I hope this is the last I have to talk about all that mess.
Link Posted: 8/1/2003 6:17:15 PM EDT
[#27]
Quoted:
Quoted:
If you are happy with the G2 as is, why change it? Just get some extra bulbs, perhaps a high output bulb, they work very well on the 6v SurFires.

Use the money to get a SureFire IR illuminator, M1 (?). You could probalby swap it into your current "mount" or get another mount to put it on the rifle. Just be aware it will be a somewhat narrow beam. The bezel of the illuminator will also put out a very small amount of visible light while in use.  
View Quote


No offense, but that has to be the most ass-backwards thing I have heard in a while.  Someone should use a G2 as a weapon light who can afford night vision? (you mentioned getting an IR illuminator)  I would think that to someone with that much cash a G2 is a nice handheld to throw in the glove box.
View Quote


I believe that he was responding to the original post, in which the person had access to NV equipment during his training session. Probably it was supplied to him, and he wasn't responsible to buy it himself.
Link Posted: 8/1/2003 6:29:18 PM EDT
[#28]
And don't forget how broke we are right after we buy that latest $400 bauble for our ARs...we can only afford a $30 light hehehe.
Link Posted: 8/1/2003 6:50:01 PM EDT
[#29]
Quoted:
Quoted:
If you are happy with the G2 as is, why change it? Just get some extra bulbs, perhaps a high output bulb, they work very well on the 6v SurFires.

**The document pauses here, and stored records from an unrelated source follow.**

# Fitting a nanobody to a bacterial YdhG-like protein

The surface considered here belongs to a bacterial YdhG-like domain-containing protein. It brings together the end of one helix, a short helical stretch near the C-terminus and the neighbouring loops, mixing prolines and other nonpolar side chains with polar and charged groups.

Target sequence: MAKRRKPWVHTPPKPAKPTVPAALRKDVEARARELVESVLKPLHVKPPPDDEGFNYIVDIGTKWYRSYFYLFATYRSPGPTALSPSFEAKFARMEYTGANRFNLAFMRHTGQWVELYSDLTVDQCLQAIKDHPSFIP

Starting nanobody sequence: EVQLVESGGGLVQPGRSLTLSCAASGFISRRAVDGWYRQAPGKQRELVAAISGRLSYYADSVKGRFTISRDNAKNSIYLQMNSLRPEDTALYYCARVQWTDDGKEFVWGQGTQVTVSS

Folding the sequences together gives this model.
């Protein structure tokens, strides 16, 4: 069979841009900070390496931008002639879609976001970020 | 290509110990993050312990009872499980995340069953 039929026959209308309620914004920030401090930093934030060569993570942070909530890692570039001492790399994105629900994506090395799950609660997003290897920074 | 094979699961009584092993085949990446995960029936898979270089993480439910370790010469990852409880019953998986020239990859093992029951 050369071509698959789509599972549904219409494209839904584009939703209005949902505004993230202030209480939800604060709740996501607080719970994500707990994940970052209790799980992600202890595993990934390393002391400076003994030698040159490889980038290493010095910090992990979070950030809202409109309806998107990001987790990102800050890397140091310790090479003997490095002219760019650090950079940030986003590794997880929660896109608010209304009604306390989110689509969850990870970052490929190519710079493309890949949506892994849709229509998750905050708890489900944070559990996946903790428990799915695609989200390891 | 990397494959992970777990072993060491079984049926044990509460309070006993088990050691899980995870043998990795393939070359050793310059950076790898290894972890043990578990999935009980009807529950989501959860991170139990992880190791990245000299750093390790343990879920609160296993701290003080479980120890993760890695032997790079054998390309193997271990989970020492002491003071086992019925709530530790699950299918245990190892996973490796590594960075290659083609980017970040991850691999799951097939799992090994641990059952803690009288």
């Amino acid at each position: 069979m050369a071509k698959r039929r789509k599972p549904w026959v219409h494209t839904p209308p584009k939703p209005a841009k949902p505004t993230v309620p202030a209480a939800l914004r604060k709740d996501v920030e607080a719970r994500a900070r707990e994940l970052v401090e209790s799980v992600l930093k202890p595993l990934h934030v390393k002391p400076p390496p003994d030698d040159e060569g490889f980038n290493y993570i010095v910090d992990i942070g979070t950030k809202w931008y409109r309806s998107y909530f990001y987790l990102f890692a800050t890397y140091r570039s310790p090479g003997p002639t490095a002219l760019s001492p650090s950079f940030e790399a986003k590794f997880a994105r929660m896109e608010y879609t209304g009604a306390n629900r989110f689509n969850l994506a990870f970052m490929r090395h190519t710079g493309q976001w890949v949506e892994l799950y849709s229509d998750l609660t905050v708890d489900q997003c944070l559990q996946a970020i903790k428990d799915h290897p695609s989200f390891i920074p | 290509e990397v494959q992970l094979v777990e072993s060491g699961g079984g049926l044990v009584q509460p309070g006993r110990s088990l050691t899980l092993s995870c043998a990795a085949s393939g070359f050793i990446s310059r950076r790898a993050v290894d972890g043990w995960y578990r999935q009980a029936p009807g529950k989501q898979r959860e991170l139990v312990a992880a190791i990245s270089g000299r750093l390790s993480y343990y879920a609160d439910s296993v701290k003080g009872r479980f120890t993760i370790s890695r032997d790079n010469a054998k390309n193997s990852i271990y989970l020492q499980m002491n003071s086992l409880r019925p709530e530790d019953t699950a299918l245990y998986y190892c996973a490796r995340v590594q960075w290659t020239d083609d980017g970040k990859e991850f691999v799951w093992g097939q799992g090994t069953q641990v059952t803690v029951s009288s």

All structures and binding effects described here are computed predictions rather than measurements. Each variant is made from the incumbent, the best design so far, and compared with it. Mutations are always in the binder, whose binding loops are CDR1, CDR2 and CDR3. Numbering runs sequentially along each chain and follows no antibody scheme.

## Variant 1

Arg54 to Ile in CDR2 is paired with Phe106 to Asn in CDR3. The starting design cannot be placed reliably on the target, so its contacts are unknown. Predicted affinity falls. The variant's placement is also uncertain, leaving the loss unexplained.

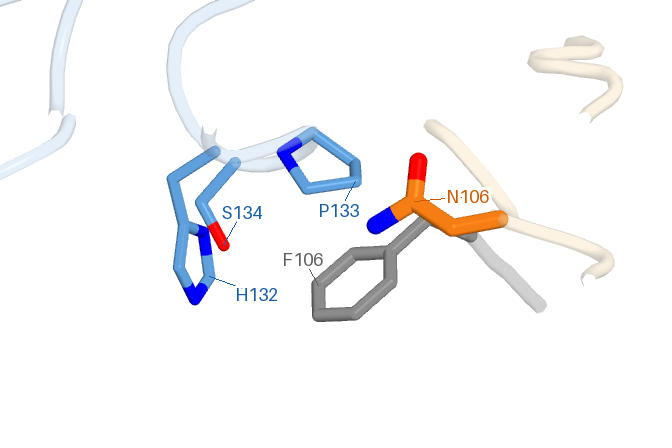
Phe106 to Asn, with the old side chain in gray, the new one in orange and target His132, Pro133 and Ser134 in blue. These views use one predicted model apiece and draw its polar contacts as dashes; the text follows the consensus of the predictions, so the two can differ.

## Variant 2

Use the money to get a SureFire IR illuminator, M1 (?). You could probalby swap it into your current "mount" or get another mount to put it on the rifle. Just be aware it will be a somewhat narrow beam. The bezel of the illuminator will also put out a very small amount of visible light while in use.  
View Quote


No offense, but that has to be the most ass-backwards thing I have heard in a while.  Someone should use a G2 as a weapon light who can afford night vision? (you mentioned getting an IR illuminator)  I would think that to someone with that much cash a G2 is a nice handheld to throw in the glove box.
View Quote


Well since he starts the post talking about PVS14's, IR illuminators, and using chemlights to supplement the night vision, I guess you missed the PVS14 part of the post.